Data from the World Meteorological Organization released at U.N. climate negotiations confirmed a warming trend that has gone on for decades, which scientists attribute to man-made pollution trapping heat in the atmosphere.

WMO Secretary-General Michel Jarraud said this year’s temperatures through October were at near-record levels. Data for November and December will be analyzed in early 2011 but were expected to be slightly cooler than normal.

Still, there is a “significant possibility 2010 could be the warmest,” Jarraud told reporters.

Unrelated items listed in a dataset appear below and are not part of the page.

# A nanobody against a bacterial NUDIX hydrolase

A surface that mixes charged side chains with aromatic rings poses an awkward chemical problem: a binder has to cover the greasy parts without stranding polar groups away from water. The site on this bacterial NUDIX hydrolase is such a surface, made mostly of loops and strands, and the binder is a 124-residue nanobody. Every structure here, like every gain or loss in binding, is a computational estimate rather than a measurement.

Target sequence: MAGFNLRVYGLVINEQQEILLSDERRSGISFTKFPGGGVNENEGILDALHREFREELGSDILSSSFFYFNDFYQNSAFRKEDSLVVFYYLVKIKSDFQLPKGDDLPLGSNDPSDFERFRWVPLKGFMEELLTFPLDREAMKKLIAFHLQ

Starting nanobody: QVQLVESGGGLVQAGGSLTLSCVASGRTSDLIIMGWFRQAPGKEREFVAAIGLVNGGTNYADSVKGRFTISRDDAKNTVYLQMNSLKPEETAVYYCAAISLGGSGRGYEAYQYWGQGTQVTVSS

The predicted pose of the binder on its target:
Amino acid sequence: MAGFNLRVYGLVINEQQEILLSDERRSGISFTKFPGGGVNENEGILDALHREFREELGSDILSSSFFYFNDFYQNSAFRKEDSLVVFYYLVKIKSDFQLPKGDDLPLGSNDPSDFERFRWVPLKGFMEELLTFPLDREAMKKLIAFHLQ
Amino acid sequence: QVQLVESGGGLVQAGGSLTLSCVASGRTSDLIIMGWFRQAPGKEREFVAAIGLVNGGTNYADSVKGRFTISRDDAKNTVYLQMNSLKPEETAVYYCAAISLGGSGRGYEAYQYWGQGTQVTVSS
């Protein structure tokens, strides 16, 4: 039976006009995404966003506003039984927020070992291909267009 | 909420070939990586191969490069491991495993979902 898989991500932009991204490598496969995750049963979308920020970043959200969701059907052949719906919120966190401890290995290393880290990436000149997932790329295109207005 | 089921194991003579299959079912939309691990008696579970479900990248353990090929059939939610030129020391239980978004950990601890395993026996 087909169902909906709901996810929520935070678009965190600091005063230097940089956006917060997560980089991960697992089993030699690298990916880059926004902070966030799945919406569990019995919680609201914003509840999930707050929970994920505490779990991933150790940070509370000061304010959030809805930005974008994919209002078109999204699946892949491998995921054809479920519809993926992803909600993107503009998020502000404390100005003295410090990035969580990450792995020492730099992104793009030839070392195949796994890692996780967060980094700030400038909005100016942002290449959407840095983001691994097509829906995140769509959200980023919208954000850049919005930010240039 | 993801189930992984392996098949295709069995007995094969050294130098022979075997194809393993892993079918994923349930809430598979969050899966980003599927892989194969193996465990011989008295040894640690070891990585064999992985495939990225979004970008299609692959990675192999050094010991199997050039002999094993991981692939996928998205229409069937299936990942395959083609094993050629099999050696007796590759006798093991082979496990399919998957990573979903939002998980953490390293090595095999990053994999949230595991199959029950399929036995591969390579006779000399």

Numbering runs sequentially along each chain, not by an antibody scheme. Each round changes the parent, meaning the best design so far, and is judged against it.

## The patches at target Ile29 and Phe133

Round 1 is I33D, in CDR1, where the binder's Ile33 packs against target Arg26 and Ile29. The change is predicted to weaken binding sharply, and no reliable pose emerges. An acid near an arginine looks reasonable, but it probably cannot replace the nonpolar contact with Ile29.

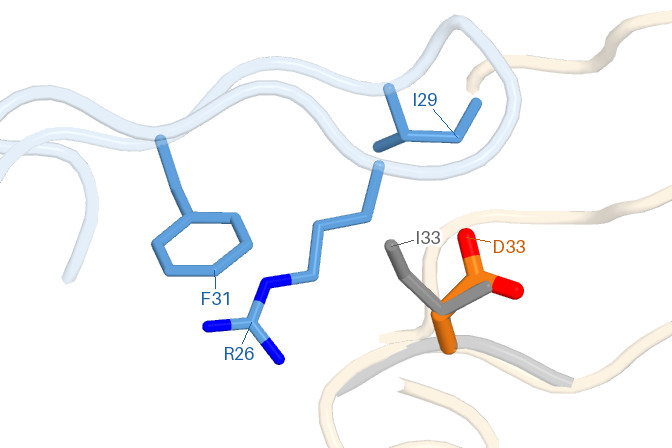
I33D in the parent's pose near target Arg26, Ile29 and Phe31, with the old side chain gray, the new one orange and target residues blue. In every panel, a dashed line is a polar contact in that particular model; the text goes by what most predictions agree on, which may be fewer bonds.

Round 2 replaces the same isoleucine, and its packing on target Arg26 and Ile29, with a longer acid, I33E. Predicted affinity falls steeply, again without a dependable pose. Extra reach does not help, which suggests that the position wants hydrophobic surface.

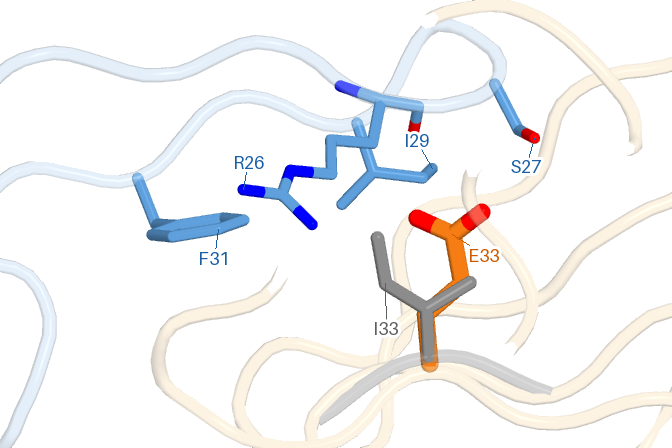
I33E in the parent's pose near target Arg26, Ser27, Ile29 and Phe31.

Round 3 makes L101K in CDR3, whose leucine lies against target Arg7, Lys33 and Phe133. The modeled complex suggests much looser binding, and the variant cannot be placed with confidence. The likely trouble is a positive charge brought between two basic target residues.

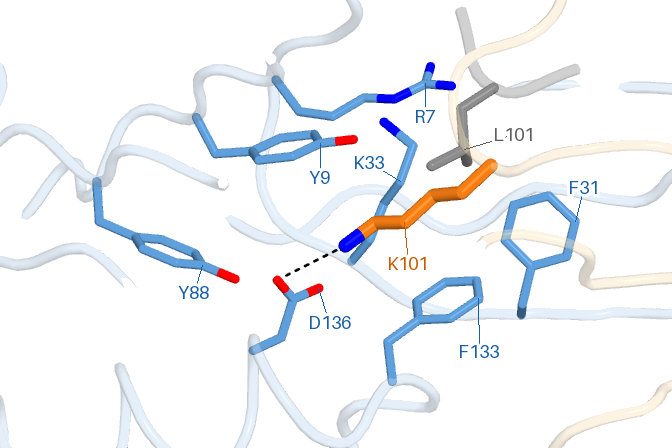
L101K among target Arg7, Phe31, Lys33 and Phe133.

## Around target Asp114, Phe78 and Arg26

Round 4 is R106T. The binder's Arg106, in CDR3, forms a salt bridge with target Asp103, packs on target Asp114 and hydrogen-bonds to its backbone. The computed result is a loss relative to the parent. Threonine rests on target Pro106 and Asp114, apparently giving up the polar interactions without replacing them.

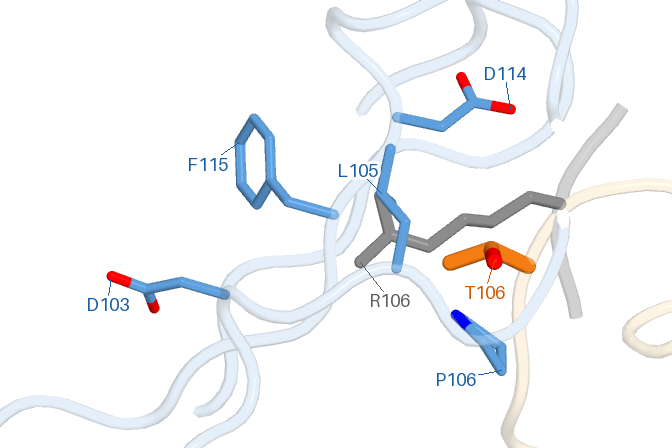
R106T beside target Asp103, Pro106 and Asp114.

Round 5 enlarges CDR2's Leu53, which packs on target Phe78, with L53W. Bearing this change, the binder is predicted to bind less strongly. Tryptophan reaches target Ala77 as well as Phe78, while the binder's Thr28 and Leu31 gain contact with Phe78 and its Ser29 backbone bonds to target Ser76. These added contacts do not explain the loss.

Cold winters in Europe – not counting the early snow and freezing temperatures now gripping Britain and parts of northern parts of the continent – meant it was the coolest year for Europeans since 1996, Jarraud said, but that “did not reflect the global average.”

The two other extraordinary years were 1998 and 2005. Jarraud said these three steaming years were within a fraction of a degree – 0.02 degrees Celsius (0.036 Fahrenheit) – of each other.

This year also saw startling weather events: a deadly summer heat wave in Russia with temperatures in Moscow soaring to a record 38.2 Celsius, just above 100 Fahrenheit. Devastating floods in Pakistan were part of the same weather anomaly, Jarraud said.

Although there were no catastrophic hurricanes or cyclones this year, heavy rains lashed Australia and Indonesia, floods swamped Thailand and Vietnam, and drought afflicted the Amazon basin in Latin America and southwest China.